#### Supplied records
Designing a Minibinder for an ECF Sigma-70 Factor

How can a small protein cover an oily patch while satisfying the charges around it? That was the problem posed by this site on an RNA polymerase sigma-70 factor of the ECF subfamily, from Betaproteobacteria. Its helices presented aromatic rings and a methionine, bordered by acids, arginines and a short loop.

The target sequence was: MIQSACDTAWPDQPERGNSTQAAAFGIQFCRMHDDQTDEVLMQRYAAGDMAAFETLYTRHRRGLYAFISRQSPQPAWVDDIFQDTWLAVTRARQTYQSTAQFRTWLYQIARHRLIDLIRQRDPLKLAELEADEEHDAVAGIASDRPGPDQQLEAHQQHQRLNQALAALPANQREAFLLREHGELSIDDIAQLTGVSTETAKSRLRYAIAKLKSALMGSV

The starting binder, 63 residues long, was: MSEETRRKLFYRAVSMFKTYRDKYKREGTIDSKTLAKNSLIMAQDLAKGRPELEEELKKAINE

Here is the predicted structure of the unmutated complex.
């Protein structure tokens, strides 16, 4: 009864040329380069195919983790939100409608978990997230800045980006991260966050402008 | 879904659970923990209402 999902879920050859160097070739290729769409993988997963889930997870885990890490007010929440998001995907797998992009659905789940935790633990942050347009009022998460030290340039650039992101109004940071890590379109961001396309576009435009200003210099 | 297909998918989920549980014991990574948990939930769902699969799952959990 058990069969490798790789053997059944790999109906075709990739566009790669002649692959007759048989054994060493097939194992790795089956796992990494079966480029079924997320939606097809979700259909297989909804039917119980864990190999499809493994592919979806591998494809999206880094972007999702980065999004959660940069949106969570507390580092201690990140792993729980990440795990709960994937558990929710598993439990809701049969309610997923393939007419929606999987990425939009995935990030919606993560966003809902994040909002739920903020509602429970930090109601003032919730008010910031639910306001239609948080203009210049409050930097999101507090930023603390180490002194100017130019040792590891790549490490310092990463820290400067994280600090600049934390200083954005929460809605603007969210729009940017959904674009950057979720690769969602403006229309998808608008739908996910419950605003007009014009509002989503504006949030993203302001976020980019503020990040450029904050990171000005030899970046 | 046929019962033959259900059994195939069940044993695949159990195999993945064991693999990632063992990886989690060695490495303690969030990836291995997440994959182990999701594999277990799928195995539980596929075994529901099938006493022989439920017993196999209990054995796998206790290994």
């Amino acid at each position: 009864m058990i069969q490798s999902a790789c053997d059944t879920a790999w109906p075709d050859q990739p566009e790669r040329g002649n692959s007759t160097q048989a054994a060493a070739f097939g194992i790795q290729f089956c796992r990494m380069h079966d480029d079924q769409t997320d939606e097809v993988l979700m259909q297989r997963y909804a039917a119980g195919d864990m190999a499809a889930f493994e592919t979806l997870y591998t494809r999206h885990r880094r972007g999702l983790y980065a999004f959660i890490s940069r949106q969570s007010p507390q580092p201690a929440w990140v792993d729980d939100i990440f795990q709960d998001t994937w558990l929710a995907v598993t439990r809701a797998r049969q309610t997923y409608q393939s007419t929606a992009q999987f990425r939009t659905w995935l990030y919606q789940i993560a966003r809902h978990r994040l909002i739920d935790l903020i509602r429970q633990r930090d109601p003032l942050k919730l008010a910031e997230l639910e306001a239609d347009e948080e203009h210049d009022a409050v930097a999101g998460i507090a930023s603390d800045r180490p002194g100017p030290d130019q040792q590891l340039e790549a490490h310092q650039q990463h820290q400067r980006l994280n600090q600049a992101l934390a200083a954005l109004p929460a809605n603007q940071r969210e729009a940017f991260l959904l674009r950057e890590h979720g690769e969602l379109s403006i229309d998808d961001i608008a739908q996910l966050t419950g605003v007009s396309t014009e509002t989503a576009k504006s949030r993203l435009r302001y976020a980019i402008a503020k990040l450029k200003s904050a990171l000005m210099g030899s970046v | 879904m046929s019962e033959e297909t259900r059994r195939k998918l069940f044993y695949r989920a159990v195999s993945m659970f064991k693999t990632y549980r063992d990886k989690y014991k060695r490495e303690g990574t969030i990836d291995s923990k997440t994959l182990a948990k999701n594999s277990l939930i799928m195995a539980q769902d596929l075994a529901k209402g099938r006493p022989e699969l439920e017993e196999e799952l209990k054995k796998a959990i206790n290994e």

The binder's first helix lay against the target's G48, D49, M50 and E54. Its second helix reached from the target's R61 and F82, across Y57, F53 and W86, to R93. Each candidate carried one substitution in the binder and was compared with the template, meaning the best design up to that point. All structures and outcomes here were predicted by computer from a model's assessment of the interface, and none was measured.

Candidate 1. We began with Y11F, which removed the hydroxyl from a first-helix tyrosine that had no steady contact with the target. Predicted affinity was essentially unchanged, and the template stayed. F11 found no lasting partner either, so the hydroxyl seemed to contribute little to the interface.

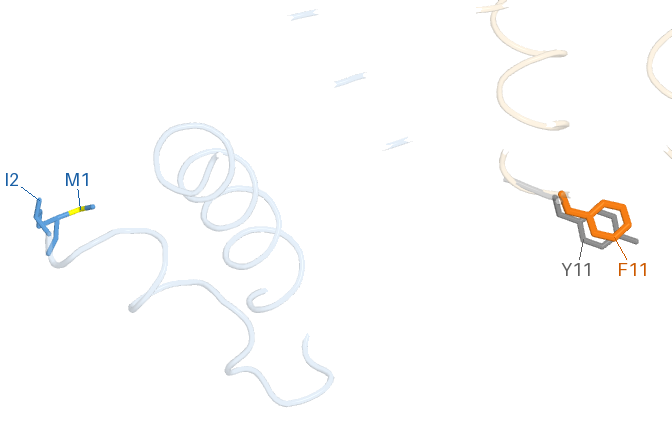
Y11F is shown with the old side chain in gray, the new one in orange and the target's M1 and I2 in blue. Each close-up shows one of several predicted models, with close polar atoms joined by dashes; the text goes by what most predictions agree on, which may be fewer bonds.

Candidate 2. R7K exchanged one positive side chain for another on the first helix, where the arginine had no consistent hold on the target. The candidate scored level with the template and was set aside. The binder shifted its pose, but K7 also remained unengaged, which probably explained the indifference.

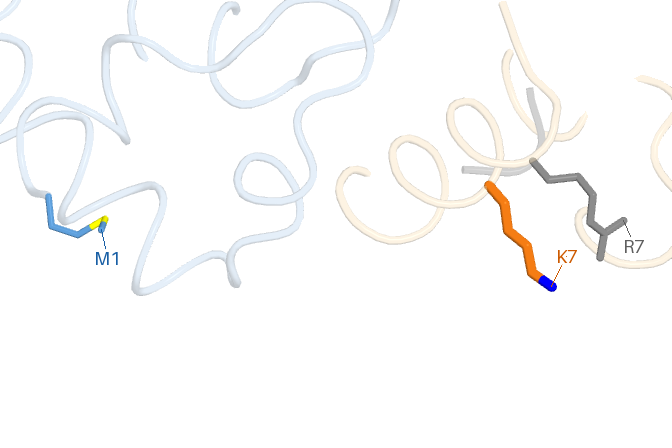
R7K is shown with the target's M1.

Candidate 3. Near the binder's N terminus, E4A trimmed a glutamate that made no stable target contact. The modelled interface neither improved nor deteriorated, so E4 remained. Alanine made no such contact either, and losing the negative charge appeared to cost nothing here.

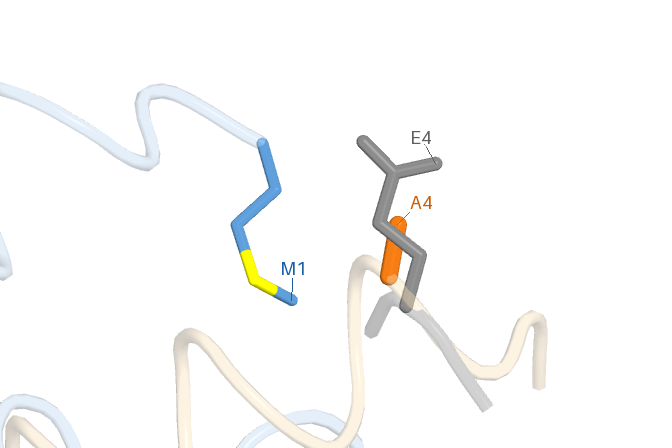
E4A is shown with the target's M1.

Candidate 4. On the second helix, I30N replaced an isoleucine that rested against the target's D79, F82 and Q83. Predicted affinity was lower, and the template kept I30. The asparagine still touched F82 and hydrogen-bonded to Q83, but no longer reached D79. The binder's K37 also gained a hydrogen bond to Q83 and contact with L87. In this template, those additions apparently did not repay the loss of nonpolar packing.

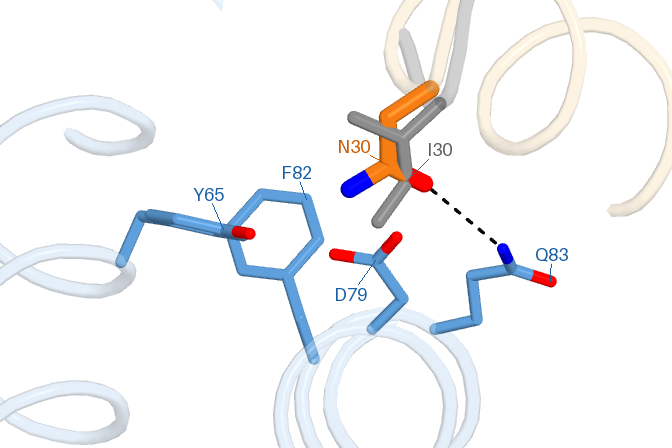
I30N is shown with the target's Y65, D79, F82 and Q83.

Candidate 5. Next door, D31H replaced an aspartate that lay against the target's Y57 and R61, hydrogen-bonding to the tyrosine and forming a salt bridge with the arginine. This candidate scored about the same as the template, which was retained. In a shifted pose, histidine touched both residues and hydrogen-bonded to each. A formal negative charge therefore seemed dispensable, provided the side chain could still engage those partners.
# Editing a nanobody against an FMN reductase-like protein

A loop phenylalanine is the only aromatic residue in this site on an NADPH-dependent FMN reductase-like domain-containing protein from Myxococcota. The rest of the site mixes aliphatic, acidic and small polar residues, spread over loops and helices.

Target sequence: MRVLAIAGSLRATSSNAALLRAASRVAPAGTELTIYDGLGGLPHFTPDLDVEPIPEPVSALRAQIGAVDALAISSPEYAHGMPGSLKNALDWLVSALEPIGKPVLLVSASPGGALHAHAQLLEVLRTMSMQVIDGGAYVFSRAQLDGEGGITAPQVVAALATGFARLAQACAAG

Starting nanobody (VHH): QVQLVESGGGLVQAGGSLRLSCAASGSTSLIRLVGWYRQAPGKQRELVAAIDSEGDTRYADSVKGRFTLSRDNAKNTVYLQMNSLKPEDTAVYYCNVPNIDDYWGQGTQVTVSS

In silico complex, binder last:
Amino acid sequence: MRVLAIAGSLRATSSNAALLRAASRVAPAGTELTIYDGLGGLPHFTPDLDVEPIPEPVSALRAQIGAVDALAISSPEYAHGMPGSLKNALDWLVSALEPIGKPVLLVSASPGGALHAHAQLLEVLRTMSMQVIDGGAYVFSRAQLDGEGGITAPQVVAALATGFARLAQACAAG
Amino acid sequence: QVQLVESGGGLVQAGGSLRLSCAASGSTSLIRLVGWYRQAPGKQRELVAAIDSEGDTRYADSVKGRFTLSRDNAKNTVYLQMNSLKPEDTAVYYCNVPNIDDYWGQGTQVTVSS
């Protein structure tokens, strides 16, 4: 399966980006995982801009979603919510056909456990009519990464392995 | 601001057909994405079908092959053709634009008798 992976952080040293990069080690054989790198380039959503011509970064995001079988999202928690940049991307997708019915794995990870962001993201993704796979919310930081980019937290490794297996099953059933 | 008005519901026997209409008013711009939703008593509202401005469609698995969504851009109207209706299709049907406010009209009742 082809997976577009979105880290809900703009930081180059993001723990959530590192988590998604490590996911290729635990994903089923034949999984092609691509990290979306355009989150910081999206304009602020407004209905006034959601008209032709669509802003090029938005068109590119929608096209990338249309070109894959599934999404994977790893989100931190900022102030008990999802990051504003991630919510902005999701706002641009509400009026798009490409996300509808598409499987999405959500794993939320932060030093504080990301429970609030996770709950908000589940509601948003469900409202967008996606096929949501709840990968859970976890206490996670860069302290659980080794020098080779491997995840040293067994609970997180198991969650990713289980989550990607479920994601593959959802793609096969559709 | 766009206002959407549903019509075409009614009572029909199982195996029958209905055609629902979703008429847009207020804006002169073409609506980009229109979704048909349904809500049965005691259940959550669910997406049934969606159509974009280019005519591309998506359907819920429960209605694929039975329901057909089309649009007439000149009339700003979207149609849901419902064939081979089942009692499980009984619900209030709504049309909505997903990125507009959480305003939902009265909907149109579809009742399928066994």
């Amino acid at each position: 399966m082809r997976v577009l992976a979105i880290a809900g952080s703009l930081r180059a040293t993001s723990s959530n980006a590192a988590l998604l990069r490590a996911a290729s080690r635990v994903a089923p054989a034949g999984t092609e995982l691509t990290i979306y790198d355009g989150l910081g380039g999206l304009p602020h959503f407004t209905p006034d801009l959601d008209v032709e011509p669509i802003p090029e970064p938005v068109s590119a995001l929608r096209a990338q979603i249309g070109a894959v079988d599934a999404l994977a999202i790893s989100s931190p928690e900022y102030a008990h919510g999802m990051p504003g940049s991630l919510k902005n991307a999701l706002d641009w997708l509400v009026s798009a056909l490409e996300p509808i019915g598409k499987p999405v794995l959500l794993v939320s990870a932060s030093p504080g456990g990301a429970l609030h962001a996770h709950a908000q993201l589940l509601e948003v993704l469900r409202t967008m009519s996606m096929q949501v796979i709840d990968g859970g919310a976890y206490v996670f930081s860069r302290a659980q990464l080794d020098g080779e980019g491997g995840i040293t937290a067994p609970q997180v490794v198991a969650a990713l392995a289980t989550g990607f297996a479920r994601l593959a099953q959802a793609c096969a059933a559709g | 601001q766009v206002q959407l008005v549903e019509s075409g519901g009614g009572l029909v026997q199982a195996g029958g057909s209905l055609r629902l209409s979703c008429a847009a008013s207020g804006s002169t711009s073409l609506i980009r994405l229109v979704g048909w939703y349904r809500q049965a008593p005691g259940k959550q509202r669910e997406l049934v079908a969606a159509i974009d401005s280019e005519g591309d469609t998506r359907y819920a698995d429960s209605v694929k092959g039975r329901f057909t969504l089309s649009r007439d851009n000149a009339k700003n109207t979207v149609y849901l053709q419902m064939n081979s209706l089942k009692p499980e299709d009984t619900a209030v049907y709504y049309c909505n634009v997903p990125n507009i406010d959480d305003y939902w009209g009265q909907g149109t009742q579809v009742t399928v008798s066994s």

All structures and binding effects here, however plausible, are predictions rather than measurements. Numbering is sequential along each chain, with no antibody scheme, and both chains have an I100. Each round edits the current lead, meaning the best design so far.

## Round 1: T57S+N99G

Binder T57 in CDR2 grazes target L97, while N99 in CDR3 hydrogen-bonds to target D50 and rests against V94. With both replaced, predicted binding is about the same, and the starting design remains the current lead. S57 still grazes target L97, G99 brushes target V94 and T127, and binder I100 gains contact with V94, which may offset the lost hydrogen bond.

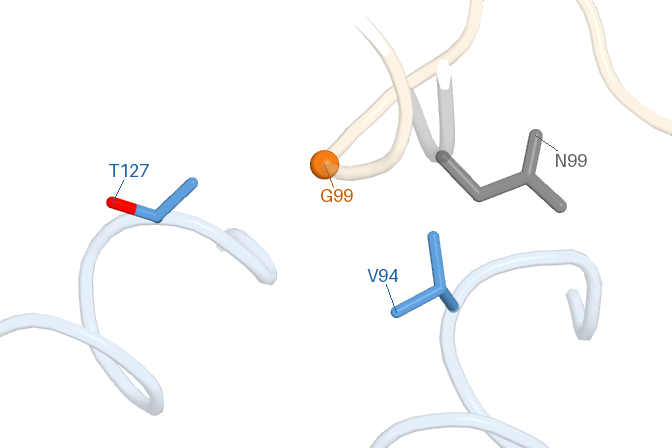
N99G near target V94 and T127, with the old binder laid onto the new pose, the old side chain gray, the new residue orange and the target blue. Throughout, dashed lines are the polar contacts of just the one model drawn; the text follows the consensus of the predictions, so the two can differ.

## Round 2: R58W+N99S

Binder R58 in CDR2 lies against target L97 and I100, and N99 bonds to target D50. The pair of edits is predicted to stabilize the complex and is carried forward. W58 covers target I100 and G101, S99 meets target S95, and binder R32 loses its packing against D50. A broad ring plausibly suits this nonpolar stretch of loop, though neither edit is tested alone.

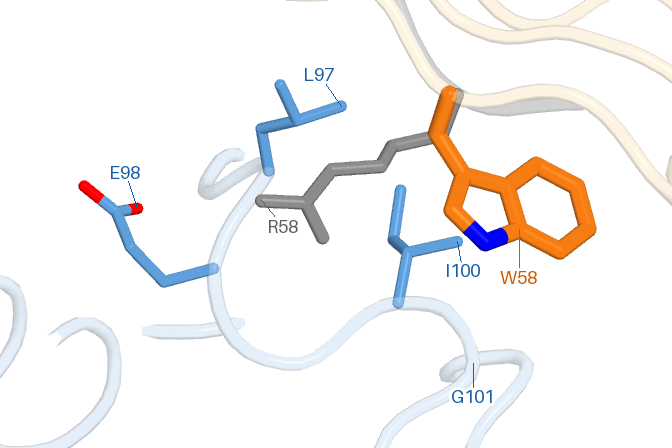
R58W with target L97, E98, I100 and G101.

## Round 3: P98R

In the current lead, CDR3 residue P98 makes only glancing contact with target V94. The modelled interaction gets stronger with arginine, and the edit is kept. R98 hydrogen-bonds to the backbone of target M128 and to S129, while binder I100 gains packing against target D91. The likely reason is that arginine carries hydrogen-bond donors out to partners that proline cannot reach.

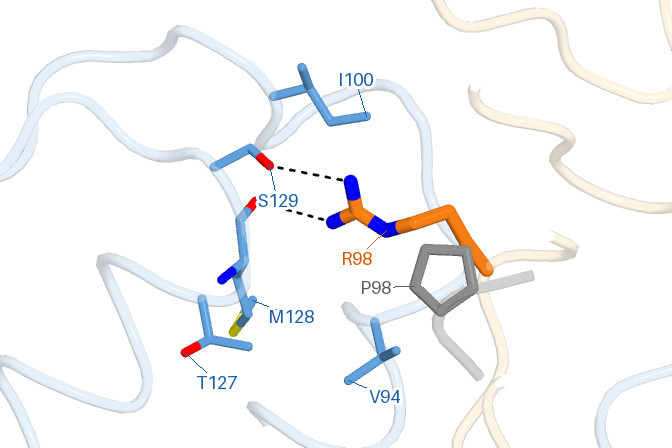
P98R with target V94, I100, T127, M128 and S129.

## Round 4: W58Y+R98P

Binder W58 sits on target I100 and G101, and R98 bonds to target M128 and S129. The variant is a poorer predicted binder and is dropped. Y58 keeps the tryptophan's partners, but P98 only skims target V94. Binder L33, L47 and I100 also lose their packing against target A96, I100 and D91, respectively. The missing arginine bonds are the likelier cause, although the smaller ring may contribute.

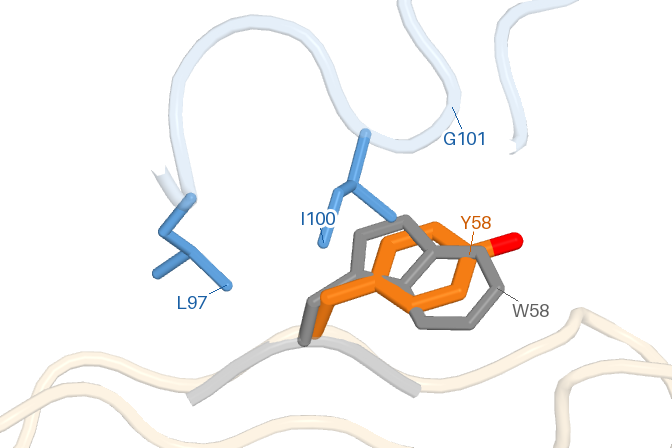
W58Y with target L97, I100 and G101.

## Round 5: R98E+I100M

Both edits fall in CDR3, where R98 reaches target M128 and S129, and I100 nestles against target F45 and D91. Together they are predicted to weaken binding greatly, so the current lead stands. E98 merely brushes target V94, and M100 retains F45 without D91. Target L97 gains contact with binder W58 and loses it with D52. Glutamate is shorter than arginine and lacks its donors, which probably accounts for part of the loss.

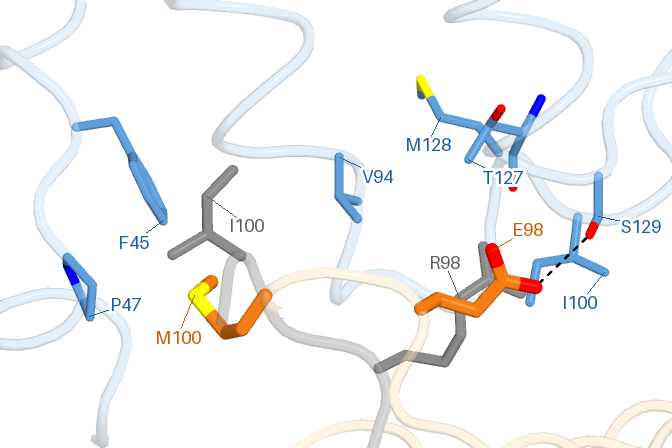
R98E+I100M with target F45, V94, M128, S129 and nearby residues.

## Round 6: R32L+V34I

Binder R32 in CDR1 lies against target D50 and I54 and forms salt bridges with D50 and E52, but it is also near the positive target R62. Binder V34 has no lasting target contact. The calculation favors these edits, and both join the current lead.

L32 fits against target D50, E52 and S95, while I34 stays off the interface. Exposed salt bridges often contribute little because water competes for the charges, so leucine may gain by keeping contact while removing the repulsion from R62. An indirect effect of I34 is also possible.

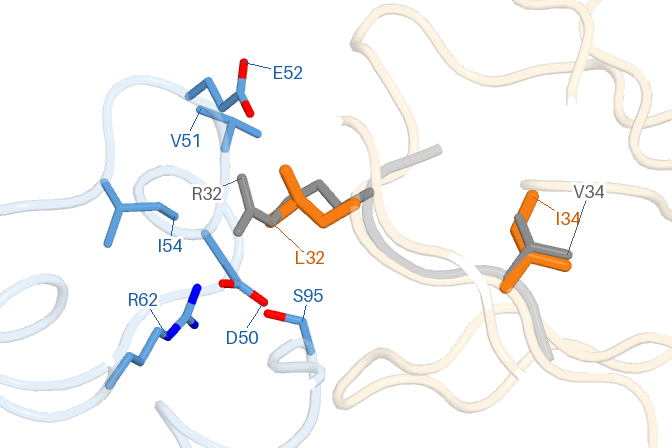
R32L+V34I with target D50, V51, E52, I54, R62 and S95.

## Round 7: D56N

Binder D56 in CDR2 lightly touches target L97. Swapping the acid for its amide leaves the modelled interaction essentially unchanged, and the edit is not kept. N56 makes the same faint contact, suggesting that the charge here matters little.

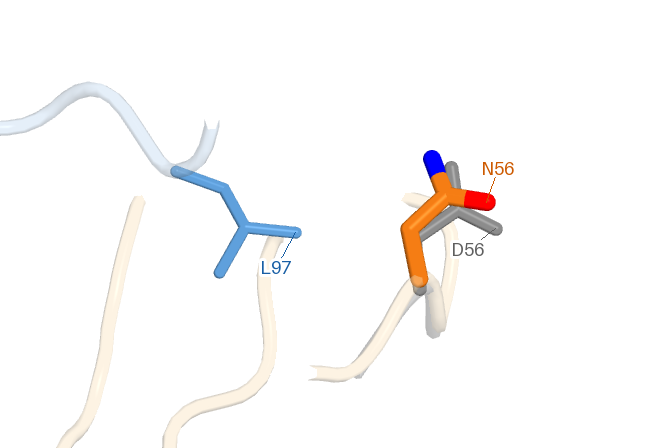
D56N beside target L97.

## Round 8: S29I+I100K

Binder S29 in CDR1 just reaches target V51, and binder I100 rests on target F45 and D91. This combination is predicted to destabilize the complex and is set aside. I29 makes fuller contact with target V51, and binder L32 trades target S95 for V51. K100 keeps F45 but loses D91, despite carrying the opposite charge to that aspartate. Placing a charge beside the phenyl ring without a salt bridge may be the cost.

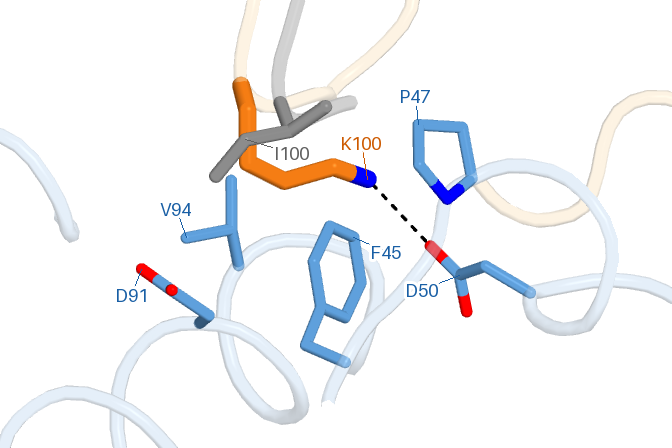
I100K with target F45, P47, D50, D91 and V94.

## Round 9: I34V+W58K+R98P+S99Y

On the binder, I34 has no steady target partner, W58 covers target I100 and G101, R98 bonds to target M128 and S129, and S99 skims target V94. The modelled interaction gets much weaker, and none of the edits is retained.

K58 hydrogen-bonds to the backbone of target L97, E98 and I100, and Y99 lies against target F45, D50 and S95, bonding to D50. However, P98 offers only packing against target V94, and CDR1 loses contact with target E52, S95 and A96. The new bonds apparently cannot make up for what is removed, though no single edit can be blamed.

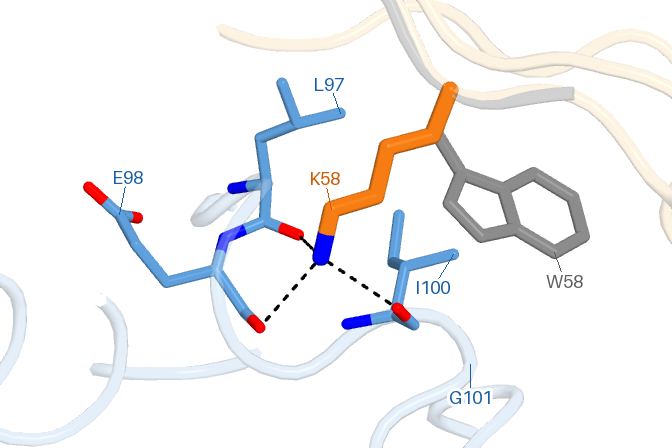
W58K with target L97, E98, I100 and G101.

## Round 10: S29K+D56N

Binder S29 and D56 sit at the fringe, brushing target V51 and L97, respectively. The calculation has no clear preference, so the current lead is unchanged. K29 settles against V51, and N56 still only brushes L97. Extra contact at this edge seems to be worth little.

#### Task description
For the material, work out how many lines hold the string "reductase". Your reply must be the number alone.

#### Answer to the exercise
2